*** Entries provided Section Begins ***
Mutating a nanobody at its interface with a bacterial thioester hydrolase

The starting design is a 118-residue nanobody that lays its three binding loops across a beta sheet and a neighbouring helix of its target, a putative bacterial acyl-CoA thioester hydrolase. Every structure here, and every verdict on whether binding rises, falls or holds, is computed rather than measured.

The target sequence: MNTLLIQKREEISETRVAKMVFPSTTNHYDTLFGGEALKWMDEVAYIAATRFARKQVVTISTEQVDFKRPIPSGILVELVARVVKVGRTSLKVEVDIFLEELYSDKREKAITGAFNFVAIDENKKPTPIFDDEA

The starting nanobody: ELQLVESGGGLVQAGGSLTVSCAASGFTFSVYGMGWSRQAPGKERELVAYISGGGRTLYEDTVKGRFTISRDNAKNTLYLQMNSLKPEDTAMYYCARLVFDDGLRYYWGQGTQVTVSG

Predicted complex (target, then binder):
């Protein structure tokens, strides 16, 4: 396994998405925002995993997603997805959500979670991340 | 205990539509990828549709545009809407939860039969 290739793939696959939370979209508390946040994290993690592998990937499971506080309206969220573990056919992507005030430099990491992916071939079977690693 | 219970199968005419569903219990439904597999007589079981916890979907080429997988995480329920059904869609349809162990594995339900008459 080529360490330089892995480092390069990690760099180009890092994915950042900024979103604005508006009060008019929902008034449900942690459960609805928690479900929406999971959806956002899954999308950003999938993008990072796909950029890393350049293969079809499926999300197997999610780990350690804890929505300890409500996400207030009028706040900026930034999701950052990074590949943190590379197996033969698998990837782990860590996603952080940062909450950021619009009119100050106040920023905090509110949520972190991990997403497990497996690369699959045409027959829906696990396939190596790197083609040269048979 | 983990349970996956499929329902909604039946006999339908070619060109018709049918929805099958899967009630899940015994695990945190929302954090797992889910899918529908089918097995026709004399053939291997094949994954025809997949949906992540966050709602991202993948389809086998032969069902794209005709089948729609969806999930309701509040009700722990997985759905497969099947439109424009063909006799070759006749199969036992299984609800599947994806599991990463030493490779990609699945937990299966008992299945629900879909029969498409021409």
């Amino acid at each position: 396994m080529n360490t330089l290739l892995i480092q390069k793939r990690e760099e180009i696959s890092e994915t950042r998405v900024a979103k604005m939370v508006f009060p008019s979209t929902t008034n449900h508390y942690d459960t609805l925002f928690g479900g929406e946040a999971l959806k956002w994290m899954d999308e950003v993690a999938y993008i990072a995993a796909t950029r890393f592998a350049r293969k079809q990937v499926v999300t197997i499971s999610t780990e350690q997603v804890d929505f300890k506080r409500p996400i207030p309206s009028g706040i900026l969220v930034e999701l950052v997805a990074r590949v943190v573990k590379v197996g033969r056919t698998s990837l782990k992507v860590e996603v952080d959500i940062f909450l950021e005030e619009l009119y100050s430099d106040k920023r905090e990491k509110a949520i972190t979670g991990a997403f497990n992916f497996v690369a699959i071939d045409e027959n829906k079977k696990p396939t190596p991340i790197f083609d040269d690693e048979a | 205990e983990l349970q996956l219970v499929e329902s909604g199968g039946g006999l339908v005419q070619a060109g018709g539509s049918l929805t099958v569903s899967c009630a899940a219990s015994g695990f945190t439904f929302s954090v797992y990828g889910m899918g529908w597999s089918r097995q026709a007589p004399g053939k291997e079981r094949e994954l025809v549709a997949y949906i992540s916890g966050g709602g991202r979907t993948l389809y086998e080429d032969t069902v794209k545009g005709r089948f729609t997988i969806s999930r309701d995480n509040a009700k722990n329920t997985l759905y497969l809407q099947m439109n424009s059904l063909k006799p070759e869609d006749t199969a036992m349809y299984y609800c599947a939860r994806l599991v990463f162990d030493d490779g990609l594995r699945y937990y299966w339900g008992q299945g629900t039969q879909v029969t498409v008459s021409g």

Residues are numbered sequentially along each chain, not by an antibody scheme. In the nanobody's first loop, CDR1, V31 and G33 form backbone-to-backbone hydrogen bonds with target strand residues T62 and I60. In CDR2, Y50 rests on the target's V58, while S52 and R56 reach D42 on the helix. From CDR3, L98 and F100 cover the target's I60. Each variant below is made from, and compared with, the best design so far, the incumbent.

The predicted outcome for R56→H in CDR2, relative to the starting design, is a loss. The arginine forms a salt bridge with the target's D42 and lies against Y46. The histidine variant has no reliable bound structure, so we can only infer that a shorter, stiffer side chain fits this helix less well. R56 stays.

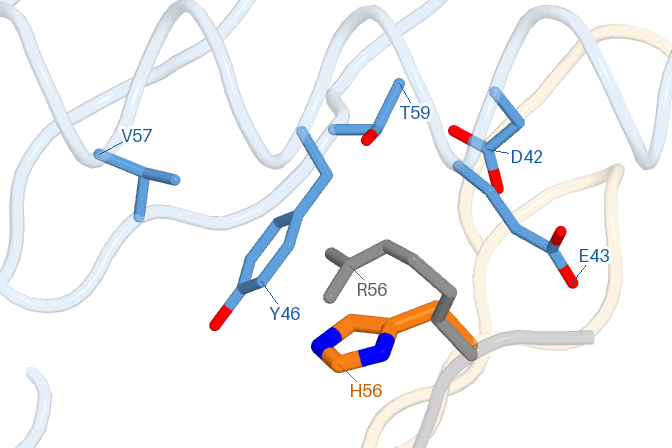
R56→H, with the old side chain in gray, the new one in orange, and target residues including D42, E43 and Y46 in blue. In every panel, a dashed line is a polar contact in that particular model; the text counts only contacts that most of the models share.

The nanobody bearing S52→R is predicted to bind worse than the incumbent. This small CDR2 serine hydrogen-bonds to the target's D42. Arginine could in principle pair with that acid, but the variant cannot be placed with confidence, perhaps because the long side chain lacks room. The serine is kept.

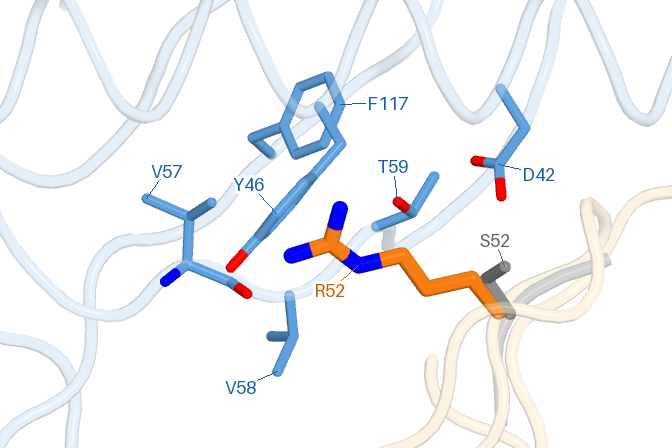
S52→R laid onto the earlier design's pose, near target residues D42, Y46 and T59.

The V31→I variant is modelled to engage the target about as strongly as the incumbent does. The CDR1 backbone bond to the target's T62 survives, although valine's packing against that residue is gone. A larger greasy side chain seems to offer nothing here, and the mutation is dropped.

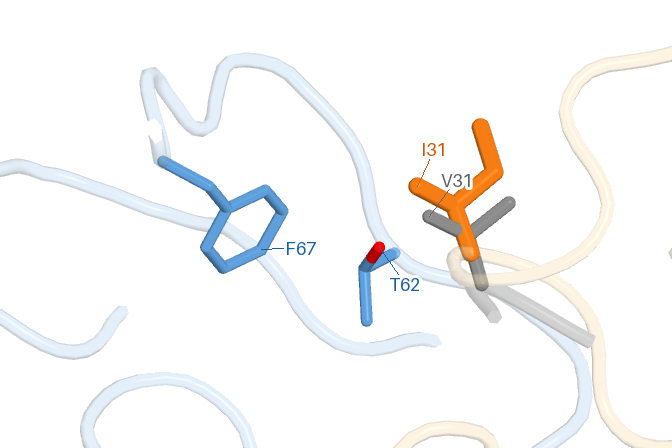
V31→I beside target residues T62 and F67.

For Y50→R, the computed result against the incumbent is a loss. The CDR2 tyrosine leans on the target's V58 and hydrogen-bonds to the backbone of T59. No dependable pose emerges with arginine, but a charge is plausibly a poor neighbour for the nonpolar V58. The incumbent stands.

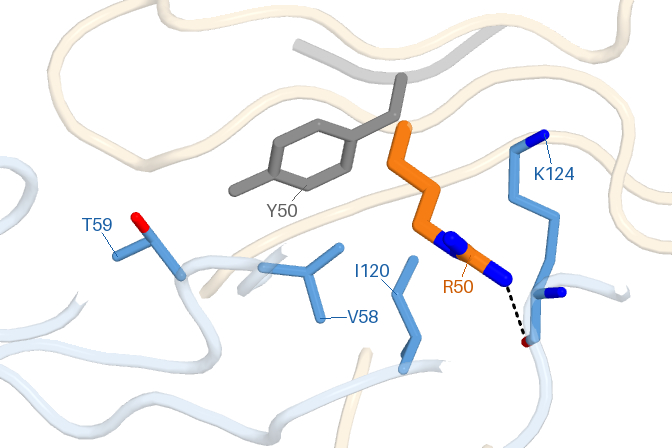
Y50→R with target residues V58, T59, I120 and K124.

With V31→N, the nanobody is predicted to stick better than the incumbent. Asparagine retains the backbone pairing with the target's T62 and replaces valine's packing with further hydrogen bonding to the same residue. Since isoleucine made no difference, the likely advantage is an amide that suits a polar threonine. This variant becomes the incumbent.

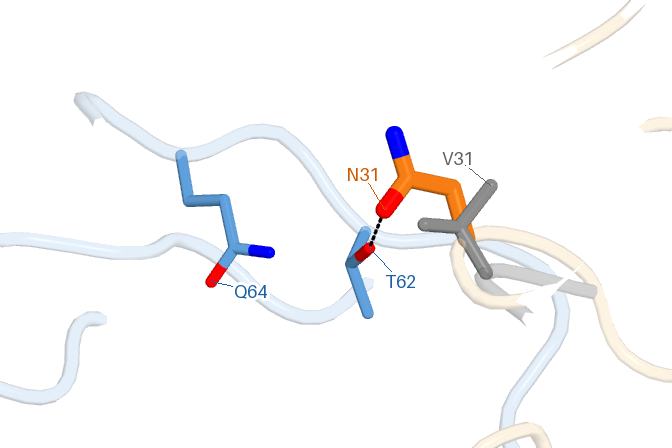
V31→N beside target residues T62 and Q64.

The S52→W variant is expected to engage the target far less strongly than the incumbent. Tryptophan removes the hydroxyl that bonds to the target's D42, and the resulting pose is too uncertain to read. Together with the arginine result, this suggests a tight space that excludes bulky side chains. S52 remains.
*** Entries provided Section Ends ***
**Task to complete:**
Omitting all images, print the listing exactly.

**Task answer:**
Mutating a nanobody at its interface with a bacterial thioester hydrolase

The starting design is a 118-residue nanobody that lays its three binding loops across a beta sheet and a neighbouring helix of its target, a putative bacterial acyl-CoA thioester hydrolase. Every structure here, and every verdict on whether binding rises, falls or holds, is computed rather than measured.

The target sequence: MNTLLIQKREEISETRVAKMVFPSTTNHYDTLFGGEALKWMDEVAYIAATRFARKQVVTISTEQVDFKRPIPSGILVELVARVVKVGRTSLKVEVDIFLEELYSDKREKAITGAFNFVAIDENKKPTPIFDDEA

The starting nanobody: ELQLVESGGGLVQAGGSLTVSCAASGFTFSVYGMGWSRQAPGKERELVAYISGGGRTLYEDTVKGRFTISRDNAKNTLYLQMNSLKPEDTAMYYCARLVFDDGLRYYWGQGTQVTVSG

Predicted complex (target, then binder):
């Protein structure tokens, strides 16, 4: 396994998405925002995993997603997805959500979670991340 | 205990539509990828549709545009809407939860039969 290739793939696959939370979209508390946040994290993690592998990937499971506080309206969220573990056919992507005030430099990491992916071939079977690693 | 219970199968005419569903219990439904597999007589079981916890979907080429997988995480329920059904869609349809162990594995339900008459 080529360490330089892995480092390069990690760099180009890092994915950042900024979103604005508006009060008019929902008034449900942690459960609805928690479900929406999971959806956002899954999308950003999938993008990072796909950029890393350049293969079809499926999300197997999610780990350690804890929505300890409500996400207030009028706040900026930034999701950052990074590949943190590379197996033969698998990837782990860590996603952080940062909450950021619009009119100050106040920023905090509110949520972190991990997403497990497996690369699959045409027959829906696990396939190596790197083609040269048979 | 983990349970996956499929329902909604039946006999339908070619060109018709049918929805099958899967009630899940015994695990945190929302954090797992889910899918529908089918097995026709004399053939291997094949994954025809997949949906992540966050709602991202993948389809086998032969069902794209005709089948729609969806999930309701509040009700722990997985759905497969099947439109424009063909006799070759006749199969036992299984609800599947994806599991990463030493490779990609699945937990299966008992299945629900879909029969498409021409």
């Amino acid at each position: 396994m080529n360490t330089l290739l892995i480092q390069k793939r990690e760099e180009i696959s890092e994915t950042r998405v900024a979103k604005m939370v508006f009060p008019s979209t929902t008034n449900h508390y942690d459960t609805l925002f928690g479900g929406e946040a999971l959806k956002w994290m899954d999308e950003v993690a999938y993008i990072a995993a796909t950029r890393f592998a350049r293969k079809q990937v499926v999300t197997i499971s999610t780990e350690q997603v804890d929505f300890k506080r409500p996400i207030p309206s009028g706040i900026l969220v930034e999701l950052v997805a990074r590949v943190v573990k590379v197996g033969r056919t698998s990837l782990k992507v860590e996603v952080d959500i940062f909450l950021e005030e619009l009119y100050s430099d106040k920023r905090e990491k509110a949520i972190t979670g991990a997403f497990n992916f497996v690369a699959i071939d045409e027959n829906k079977k696990p396939t190596p991340i790197f083609d040269d690693e048979a | 205990e983990l349970q996956l219970v499929e329902s909604g199968g039946g006999l339908v005419q070619a060109g018709g539509s049918l929805t099958v569903s899967c009630a899940a219990s015994g695990f945190t439904f929302s954090v797992y990828g889910m899918g529908w597999s089918r097995q026709a007589p004399g053939k291997e079981r094949e994954l025809v549709a997949y949906i992540s916890g966050g709602g991202r979907t993948l389809y086998e080429d032969t069902v794209k545009g005709r089948f729609t997988i969806s999930r309701d995480n509040a009700k722990n329920t997985l759905y497969l809407q099947m439109n424009s059904l063909k006799p070759e869609d006749t199969a036992m349809y299984y609800c599947a939860r994806l599991v990463f162990d030493d490779g990609l594995r699945y937990y299966w339900g008992q299945g629900t039969q879909v029969t498409v008459s021409g």

Residues are numbered sequentially along each chain, not by an antibody scheme. In the nanobody's first loop, CDR1, V31 and G33 form backbone-to-backbone hydrogen bonds with target strand residues T62 and I60. In CDR2, Y50 rests on the target's V58, while S52 and R56 reach D42 on the helix. From CDR3, L98 and F100 cover the target's I60. Each variant below is made from, and compared with, the best design so far, the incumbent.

The predicted outcome for R56→H in CDR2, relative to the starting design, is a loss. The arginine forms a salt bridge with the target's D42 and lies against Y46. The histidine variant has no reliable bound structure, so we can only infer that a shorter, stiffer side chain fits this helix less well. R56 stays.

R56→H, with the old side chain in gray, the new one in orange, and target residues including D42, E43 and Y46 in blue. In every panel, a dashed line is a polar contact in that particular model; the text counts only contacts that most of the models share.

The nanobody bearing S52→R is predicted to bind worse than the incumbent. This small CDR2 serine hydrogen-bonds to the target's D42. Arginine could in principle pair with that acid, but the variant cannot be placed with confidence, perhaps because the long side chain lacks room. The serine is kept.

S52→R laid onto the earlier design's pose, near target residues D42, Y46 and T59.

The V31→I variant is modelled to engage the target about as strongly as the incumbent does. The CDR1 backbone bond to the target's T62 survives, although valine's packing against that residue is gone. A larger greasy side chain seems to offer nothing here, and the mutation is dropped.

V31→I beside target residues T62 and F67.

For Y50→R, the computed result against the incumbent is a loss. The CDR2 tyrosine leans on the target's V58 and hydrogen-bonds to the backbone of T59. No dependable pose emerges with arginine, but a charge is plausibly a poor neighbour for the nonpolar V58. The incumbent stands.

Y50→R with target residues V58, T59, I120 and K124.

With V31→N, the nanobody is predicted to stick better than the incumbent. Asparagine retains the backbone pairing with the target's T62 and replaces valine's packing with further hydrogen bonding to the same residue. Since isoleucine made no difference, the likely advantage is an amide that suits a polar threonine. This variant becomes the incumbent.

V31→N beside target residues T62 and Q64.

The S52→W variant is expected to engage the target far less strongly than the incumbent. Tryptophan removes the hydroxyl that bonds to the target's D42, and the resulting pose is too uncertain to read. Together with the arginine result, this suggests a tight space that excludes bulky side chains. S52 remains.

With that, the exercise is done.